──────── DATA LISTING

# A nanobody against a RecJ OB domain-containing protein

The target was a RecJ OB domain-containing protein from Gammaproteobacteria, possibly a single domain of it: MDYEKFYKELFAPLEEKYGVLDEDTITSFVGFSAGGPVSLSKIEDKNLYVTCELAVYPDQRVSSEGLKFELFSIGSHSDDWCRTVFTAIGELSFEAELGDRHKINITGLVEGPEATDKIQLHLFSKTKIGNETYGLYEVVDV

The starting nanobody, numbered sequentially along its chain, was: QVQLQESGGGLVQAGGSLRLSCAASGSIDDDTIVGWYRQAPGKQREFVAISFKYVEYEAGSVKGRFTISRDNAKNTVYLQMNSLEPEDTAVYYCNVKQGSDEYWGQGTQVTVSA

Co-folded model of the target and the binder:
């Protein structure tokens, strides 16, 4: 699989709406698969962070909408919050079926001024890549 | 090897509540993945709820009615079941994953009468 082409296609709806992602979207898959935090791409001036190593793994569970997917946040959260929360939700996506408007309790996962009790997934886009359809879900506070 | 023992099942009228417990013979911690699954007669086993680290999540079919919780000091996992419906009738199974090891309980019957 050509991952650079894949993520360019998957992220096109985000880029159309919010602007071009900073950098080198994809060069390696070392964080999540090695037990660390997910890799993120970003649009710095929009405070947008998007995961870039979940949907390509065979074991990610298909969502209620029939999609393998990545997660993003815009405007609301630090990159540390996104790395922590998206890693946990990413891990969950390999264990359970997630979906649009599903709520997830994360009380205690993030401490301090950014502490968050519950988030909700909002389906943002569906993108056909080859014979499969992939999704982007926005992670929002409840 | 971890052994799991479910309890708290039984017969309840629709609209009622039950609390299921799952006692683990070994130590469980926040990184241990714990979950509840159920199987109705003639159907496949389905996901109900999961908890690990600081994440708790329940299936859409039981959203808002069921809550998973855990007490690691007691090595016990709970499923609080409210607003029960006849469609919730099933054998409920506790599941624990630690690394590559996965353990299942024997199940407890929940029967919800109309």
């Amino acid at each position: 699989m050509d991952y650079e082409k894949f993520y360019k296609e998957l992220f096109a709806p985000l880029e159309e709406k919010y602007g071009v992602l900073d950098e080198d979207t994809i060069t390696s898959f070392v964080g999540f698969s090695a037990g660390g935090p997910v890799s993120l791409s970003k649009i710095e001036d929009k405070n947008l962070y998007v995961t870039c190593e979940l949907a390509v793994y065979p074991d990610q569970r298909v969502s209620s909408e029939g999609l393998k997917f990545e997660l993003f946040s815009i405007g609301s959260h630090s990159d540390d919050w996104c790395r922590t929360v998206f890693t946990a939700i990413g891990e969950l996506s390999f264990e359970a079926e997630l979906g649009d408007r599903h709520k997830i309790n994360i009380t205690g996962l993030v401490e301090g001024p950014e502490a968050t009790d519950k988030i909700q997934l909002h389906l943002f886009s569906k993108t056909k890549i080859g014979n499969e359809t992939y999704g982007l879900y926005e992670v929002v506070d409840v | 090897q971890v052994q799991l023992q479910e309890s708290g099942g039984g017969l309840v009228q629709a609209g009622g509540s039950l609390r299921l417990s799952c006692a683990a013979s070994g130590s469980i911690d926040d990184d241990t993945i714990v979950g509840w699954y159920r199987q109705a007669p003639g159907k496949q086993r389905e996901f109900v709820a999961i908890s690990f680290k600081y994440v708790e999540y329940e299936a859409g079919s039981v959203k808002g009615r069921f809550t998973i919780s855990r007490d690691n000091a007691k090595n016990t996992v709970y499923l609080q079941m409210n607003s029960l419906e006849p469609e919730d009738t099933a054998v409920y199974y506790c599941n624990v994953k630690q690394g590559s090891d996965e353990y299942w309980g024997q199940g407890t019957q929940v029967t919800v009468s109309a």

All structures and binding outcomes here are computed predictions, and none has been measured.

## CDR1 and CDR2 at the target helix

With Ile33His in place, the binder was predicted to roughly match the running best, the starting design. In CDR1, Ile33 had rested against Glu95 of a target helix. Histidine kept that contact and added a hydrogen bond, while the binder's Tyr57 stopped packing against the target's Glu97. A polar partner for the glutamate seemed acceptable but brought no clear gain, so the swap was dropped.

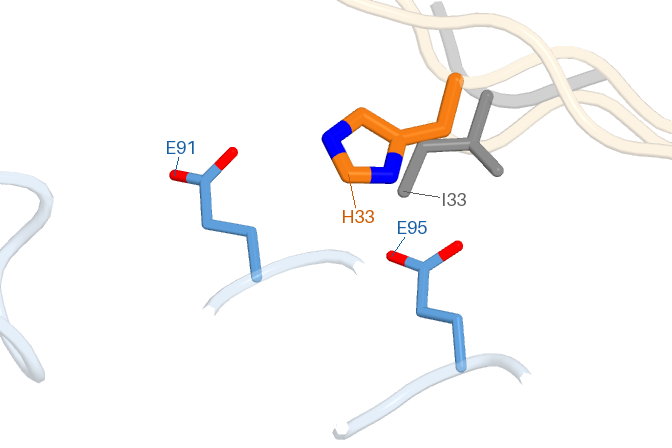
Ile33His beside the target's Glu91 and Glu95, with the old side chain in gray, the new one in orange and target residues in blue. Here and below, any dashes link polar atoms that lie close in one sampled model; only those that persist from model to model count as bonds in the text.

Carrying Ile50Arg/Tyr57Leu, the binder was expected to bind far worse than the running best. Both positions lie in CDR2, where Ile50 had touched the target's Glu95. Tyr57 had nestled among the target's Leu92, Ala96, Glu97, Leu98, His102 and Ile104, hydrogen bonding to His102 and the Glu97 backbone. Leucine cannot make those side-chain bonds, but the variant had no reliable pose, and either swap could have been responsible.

────────────────

• [YOUR TASK]:
With the line that contains "Ile33His beside the" as the start, output every line through the end of the entries exactly. Add no other lines.

• [OUTPUT]:
Ile33His beside the target's Glu91 and Glu95, with the old side chain in gray, the new one in orange and target residues in blue. Here and below, any dashes link polar atoms that lie close in one sampled model; only those that persist from model to model count as bonds in the text.

Carrying Ile50Arg/Tyr57Leu, the binder was expected to bind far worse than the running best. Both positions lie in CDR2, where Ile50 had touched the target's Glu95. Tyr57 had nestled among the target's Leu92, Ala96, Glu97, Leu98, His102 and Ile104, hydrogen bonding to His102 and the Glu97 backbone. Leucine cannot make those side-chain bonds, but the variant had no reliable pose, and either swap could have been responsible.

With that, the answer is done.